DATA FOR THE TASK:

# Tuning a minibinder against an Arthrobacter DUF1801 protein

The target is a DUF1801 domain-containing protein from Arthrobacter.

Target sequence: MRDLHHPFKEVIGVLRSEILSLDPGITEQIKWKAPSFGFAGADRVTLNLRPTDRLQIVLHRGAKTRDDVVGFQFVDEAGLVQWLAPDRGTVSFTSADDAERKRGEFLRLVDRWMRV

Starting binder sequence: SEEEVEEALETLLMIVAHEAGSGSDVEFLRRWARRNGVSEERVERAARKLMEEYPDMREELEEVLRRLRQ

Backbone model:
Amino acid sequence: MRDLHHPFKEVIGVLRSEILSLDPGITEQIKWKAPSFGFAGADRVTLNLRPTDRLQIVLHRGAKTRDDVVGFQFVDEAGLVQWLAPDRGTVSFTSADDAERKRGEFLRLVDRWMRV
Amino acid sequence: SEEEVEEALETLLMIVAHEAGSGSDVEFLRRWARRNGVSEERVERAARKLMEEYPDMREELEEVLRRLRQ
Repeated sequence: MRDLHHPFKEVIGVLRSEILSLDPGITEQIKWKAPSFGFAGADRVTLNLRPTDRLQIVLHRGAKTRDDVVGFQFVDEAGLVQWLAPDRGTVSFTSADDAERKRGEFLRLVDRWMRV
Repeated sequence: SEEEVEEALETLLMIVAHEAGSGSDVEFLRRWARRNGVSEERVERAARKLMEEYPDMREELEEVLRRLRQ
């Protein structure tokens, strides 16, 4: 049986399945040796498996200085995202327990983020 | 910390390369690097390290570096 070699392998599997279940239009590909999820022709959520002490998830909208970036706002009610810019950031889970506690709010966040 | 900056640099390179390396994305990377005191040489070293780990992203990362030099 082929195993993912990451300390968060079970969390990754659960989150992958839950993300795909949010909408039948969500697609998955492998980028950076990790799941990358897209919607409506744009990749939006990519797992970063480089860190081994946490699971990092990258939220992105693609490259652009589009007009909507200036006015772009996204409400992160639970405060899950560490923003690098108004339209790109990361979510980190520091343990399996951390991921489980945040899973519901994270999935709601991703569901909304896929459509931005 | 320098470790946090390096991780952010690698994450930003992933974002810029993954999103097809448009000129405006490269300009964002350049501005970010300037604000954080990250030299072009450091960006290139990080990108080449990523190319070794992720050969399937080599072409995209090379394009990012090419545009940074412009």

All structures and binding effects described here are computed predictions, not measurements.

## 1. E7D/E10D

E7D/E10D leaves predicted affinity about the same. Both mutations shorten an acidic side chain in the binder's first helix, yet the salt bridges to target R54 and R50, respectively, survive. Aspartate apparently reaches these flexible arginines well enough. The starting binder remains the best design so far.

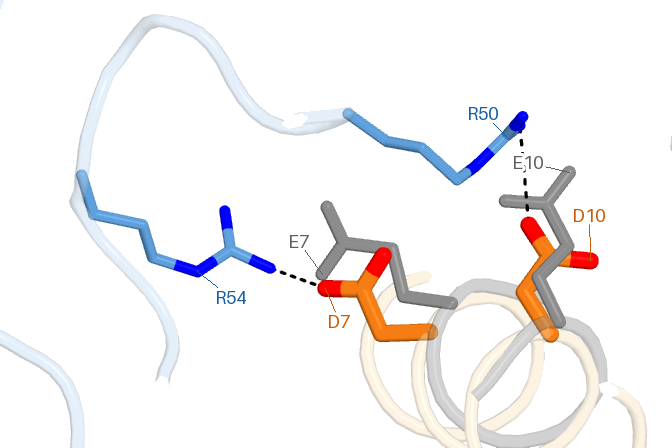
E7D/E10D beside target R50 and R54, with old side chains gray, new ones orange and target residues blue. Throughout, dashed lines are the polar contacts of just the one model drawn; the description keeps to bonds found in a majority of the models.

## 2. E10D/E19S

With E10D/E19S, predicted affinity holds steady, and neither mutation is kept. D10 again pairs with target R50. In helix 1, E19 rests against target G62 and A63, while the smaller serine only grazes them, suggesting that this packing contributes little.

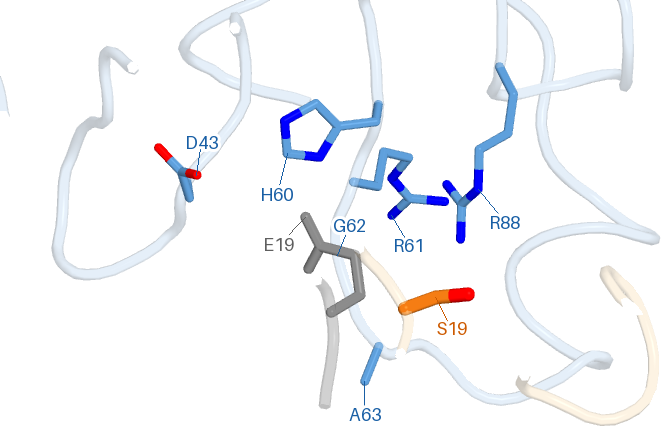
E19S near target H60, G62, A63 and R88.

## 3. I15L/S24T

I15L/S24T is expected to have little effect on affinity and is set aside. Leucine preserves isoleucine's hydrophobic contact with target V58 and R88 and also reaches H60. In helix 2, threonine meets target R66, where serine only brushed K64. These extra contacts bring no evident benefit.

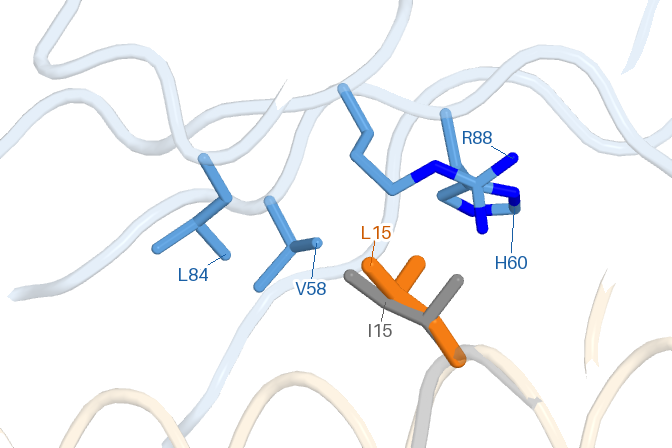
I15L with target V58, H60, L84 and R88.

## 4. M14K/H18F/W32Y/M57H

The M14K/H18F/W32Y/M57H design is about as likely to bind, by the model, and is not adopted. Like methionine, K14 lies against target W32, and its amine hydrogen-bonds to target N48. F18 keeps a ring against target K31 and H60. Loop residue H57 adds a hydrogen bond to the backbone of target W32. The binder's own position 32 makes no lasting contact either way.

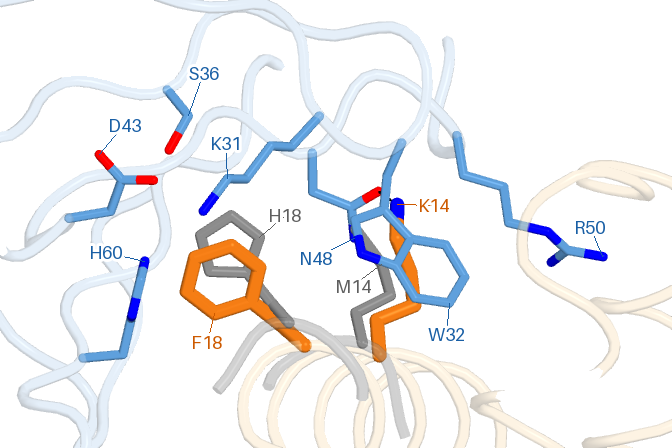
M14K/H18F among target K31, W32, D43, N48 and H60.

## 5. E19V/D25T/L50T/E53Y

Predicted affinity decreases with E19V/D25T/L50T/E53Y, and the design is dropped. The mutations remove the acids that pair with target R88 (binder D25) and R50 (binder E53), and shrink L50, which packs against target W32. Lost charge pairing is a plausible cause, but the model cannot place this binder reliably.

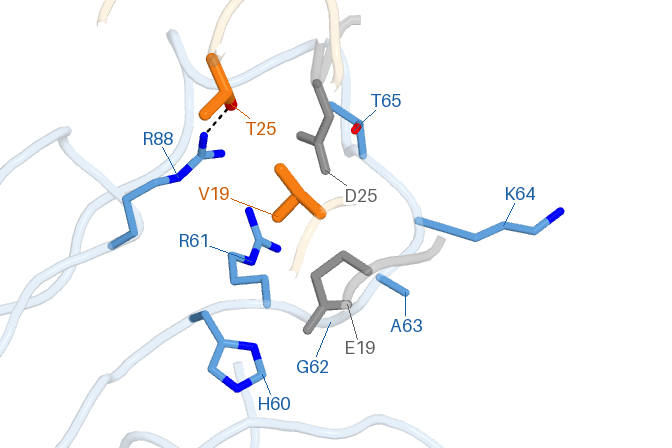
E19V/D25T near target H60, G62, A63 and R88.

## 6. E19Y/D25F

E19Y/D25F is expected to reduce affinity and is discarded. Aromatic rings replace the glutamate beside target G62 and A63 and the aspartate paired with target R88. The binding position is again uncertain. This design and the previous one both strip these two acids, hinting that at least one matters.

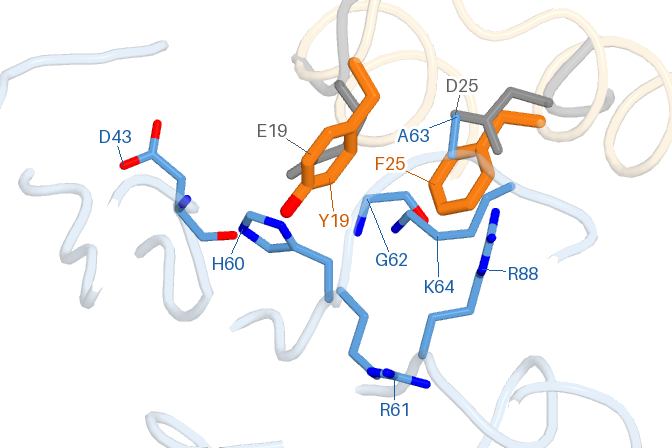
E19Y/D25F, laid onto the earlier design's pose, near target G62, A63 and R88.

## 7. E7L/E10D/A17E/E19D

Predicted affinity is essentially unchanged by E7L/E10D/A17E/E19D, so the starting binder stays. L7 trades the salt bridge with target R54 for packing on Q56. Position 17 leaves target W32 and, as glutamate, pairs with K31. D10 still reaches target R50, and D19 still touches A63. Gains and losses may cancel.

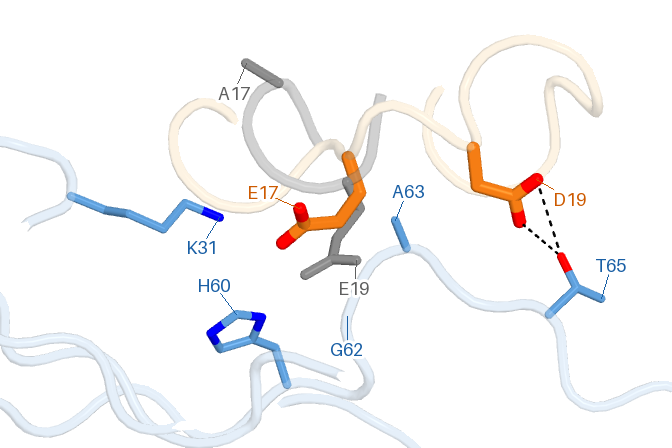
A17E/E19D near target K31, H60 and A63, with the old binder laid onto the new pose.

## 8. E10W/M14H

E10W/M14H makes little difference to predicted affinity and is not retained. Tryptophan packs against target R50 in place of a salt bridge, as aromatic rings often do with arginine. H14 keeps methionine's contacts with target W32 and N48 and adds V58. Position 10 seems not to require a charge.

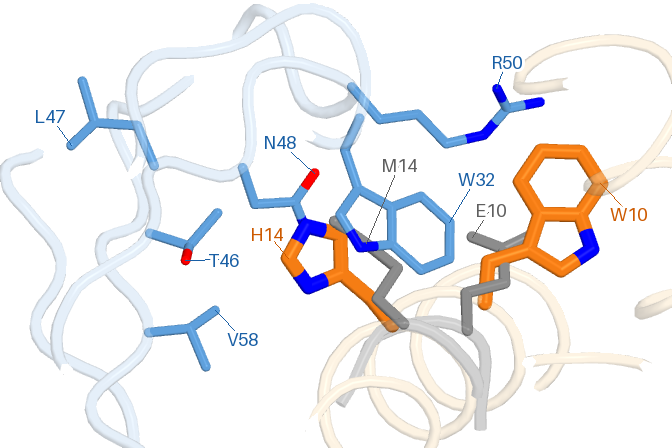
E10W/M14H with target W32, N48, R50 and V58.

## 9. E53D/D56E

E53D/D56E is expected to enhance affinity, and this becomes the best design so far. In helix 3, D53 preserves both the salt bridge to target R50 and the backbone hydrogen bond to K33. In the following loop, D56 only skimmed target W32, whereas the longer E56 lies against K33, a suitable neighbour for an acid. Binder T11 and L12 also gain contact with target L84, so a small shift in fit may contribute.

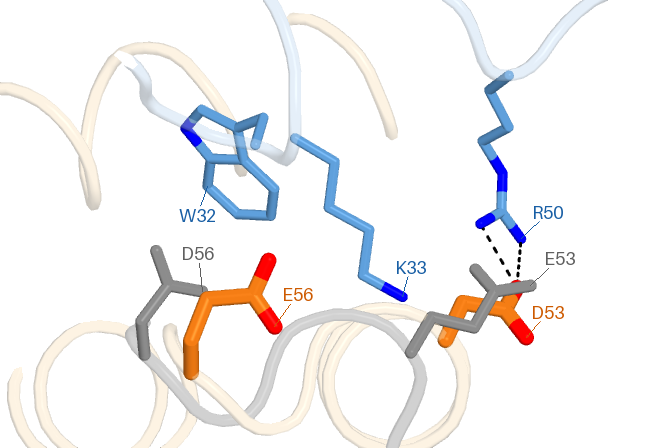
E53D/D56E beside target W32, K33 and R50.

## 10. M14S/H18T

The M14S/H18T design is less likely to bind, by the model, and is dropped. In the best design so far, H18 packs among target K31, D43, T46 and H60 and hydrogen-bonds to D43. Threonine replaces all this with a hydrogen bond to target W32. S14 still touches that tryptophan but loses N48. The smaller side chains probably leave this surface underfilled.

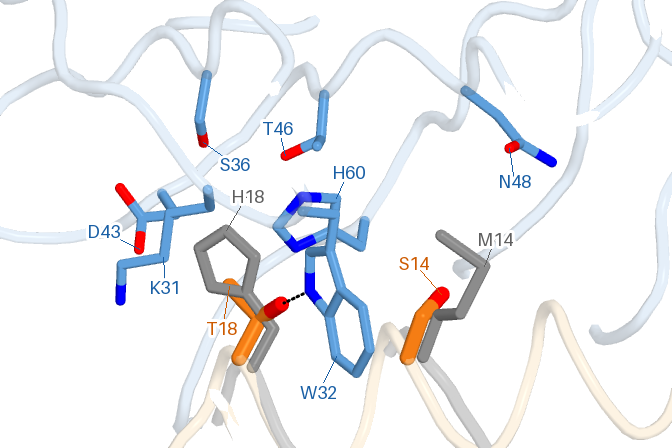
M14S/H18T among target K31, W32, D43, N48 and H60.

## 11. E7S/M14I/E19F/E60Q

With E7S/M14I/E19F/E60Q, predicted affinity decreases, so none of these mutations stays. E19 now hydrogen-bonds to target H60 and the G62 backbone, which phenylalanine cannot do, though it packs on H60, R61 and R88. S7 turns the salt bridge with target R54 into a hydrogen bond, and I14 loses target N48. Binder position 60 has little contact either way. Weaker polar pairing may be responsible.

YOUR OBJECTIVE: Go through the listing above and find each line containing the string "pairs"; copy those lines.

RESPONSE:
With E10D/E19S, predicted affinity holds steady, and neither mutation is kept. D10 again pairs with target R50. In helix 1, E19 rests against target G62 and A63, while the smaller serine only grazes them, suggesting that this packing contributes little.
Predicted affinity is essentially unchanged by E7L/E10D/A17E/E19D, so the starting binder stays. L7 trades the salt bridge with target R54 for packing on Q56. Position 17 leaves target W32 and, as glutamate, pairs with K31. D10 still reaches target R50, and D19 still touches A63. Gains and losses may cancel.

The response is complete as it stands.